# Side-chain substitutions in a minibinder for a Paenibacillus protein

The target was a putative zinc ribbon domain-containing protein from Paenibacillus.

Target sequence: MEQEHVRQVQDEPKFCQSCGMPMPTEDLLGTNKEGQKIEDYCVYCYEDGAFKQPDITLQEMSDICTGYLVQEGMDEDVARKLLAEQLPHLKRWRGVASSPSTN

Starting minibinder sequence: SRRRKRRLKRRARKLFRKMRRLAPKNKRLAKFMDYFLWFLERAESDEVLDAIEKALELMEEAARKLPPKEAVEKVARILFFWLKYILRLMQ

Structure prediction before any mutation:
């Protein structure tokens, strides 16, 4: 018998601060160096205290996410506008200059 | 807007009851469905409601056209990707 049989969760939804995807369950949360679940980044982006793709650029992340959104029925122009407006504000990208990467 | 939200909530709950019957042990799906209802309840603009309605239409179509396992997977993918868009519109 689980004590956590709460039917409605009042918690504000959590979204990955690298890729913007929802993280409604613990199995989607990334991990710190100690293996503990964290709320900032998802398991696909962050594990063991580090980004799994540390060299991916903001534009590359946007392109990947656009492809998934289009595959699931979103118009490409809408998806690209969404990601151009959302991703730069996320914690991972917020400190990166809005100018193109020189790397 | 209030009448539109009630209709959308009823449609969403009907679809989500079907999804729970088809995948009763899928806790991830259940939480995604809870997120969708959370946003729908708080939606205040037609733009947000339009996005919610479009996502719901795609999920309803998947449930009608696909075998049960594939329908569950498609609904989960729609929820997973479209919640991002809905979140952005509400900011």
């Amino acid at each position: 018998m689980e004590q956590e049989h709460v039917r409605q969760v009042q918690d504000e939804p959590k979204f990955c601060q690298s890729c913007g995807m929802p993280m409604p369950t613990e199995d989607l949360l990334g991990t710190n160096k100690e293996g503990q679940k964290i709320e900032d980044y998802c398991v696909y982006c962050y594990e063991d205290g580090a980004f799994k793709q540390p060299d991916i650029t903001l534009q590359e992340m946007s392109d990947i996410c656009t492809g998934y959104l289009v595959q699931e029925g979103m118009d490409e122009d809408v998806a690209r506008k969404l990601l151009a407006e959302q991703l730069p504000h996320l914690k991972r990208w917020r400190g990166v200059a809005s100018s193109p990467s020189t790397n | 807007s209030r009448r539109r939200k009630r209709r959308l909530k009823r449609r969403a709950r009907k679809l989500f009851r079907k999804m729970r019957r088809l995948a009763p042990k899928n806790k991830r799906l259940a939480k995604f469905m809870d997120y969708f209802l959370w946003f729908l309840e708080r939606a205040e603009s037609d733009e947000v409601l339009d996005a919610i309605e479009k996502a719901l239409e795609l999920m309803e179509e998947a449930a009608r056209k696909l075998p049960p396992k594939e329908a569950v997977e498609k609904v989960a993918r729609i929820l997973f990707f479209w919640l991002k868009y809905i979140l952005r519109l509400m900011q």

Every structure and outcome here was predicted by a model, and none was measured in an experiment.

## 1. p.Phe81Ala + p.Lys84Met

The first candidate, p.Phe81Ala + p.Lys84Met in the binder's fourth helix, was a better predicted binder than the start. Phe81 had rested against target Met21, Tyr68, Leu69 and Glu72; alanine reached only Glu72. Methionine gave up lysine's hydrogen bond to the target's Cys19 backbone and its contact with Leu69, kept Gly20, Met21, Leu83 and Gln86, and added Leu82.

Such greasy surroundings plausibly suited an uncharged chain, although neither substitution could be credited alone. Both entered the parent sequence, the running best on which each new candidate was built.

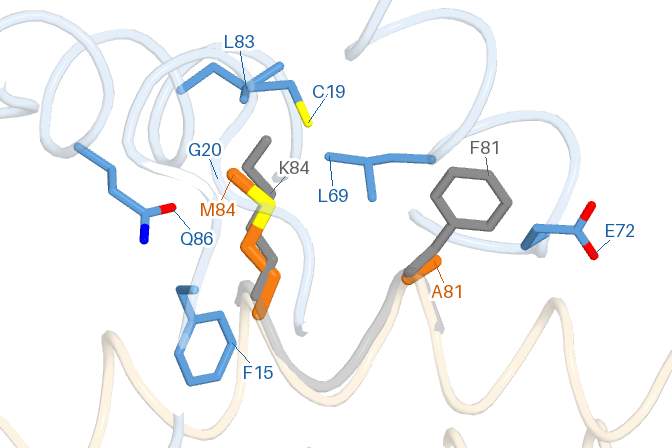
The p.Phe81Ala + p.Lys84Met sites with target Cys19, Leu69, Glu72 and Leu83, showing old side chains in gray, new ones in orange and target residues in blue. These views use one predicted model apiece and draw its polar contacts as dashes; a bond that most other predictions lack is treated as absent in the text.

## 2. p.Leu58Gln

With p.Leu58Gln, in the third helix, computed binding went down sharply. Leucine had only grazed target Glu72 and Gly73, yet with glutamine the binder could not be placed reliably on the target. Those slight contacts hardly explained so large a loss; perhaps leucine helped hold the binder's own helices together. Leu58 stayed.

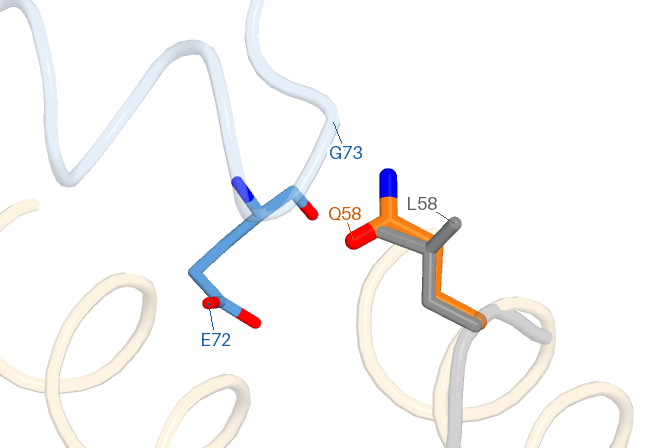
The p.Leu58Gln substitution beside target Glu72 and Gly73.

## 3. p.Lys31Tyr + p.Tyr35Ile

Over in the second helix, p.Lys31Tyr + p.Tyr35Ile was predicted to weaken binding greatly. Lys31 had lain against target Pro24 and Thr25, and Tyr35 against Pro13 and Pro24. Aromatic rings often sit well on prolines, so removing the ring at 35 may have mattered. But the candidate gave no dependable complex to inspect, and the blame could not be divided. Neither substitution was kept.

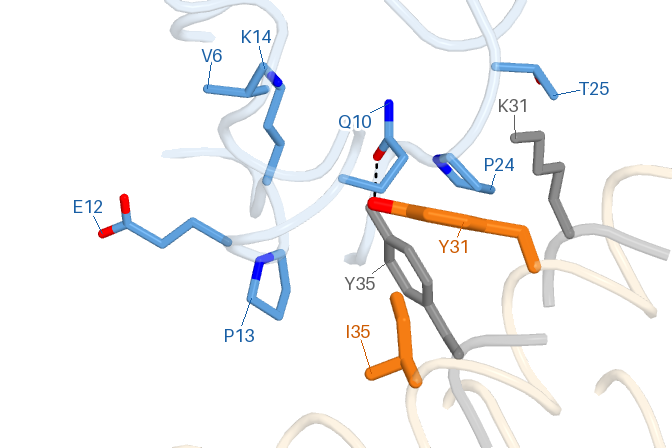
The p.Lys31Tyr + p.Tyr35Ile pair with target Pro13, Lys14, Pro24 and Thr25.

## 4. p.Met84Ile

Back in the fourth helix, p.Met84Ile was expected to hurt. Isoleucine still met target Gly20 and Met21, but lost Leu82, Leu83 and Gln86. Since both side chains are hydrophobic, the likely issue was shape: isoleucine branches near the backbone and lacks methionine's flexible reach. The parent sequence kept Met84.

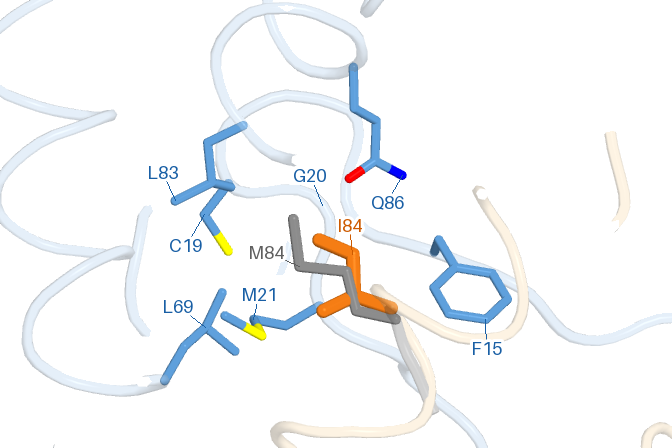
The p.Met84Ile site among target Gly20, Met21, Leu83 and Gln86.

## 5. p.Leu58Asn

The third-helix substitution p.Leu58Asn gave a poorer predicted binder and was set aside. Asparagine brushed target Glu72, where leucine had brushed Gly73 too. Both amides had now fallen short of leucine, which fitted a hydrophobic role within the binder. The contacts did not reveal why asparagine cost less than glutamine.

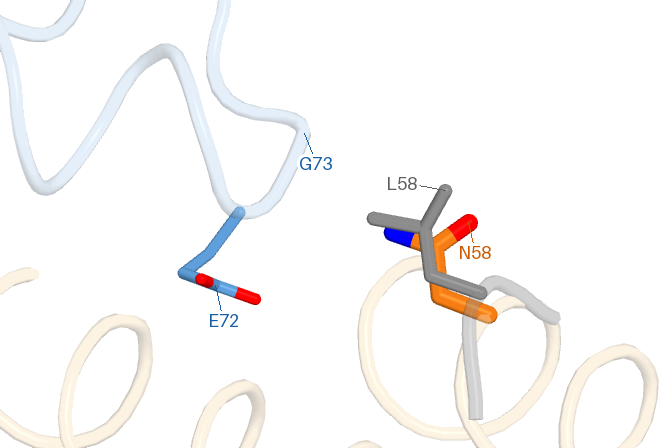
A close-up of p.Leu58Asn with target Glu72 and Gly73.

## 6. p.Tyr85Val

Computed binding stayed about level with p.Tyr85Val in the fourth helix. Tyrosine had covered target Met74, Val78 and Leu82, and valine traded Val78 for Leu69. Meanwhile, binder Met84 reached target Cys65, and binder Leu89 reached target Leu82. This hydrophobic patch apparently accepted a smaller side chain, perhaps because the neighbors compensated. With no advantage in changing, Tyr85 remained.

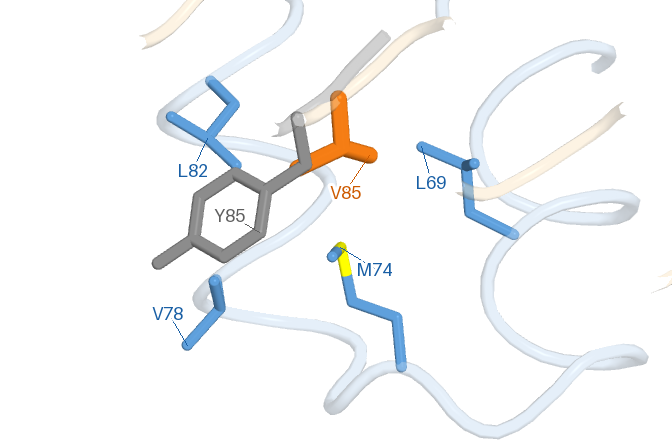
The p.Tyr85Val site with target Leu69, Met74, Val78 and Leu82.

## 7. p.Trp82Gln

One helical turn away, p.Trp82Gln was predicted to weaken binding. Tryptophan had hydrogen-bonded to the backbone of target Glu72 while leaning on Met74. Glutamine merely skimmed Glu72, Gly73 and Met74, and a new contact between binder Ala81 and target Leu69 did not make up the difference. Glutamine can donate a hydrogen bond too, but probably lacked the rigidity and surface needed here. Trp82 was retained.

++++++

▶ [WORK TO COMPLETE] Look above for the line with "The p.Phe81Ala +" and copy exactly from it through the line with "Back in the", both included. Omit the pictures.

▶ [ANSWER FOR THIS EXERCISE]
The p.Phe81Ala + p.Lys84Met sites with target Cys19, Leu69, Glu72 and Leu83, showing old side chains in gray, new ones in orange and target residues in blue. These views use one predicted model apiece and draw its polar contacts as dashes; a bond that most other predictions lack is treated as absent in the text.

## 2. p.Leu58Gln

With p.Leu58Gln, in the third helix, computed binding went down sharply. Leucine had only grazed target Glu72 and Gly73, yet with glutamine the binder could not be placed reliably on the target. Those slight contacts hardly explained so large a loss; perhaps leucine helped hold the binder's own helices together. Leu58 stayed.

The p.Leu58Gln substitution beside target Glu72 and Gly73.

## 3. p.Lys31Tyr + p.Tyr35Ile

Over in the second helix, p.Lys31Tyr + p.Tyr35Ile was predicted to weaken binding greatly. Lys31 had lain against target Pro24 and Thr25, and Tyr35 against Pro13 and Pro24. Aromatic rings often sit well on prolines, so removing the ring at 35 may have mattered. But the candidate gave no dependable complex to inspect, and the blame could not be divided. Neither substitution was kept.

The p.Lys31Tyr + p.Tyr35Ile pair with target Pro13, Lys14, Pro24 and Thr25.

## 4. p.Met84Ile

Back in the fourth helix, p.Met84Ile was expected to hurt. Isoleucine still met target Gly20 and Met21, but lost Leu82, Leu83 and Gln86. Since both side chains are hydrophobic, the likely issue was shape: isoleucine branches near the backbone and lacks methionine's flexible reach. The parent sequence kept Met84.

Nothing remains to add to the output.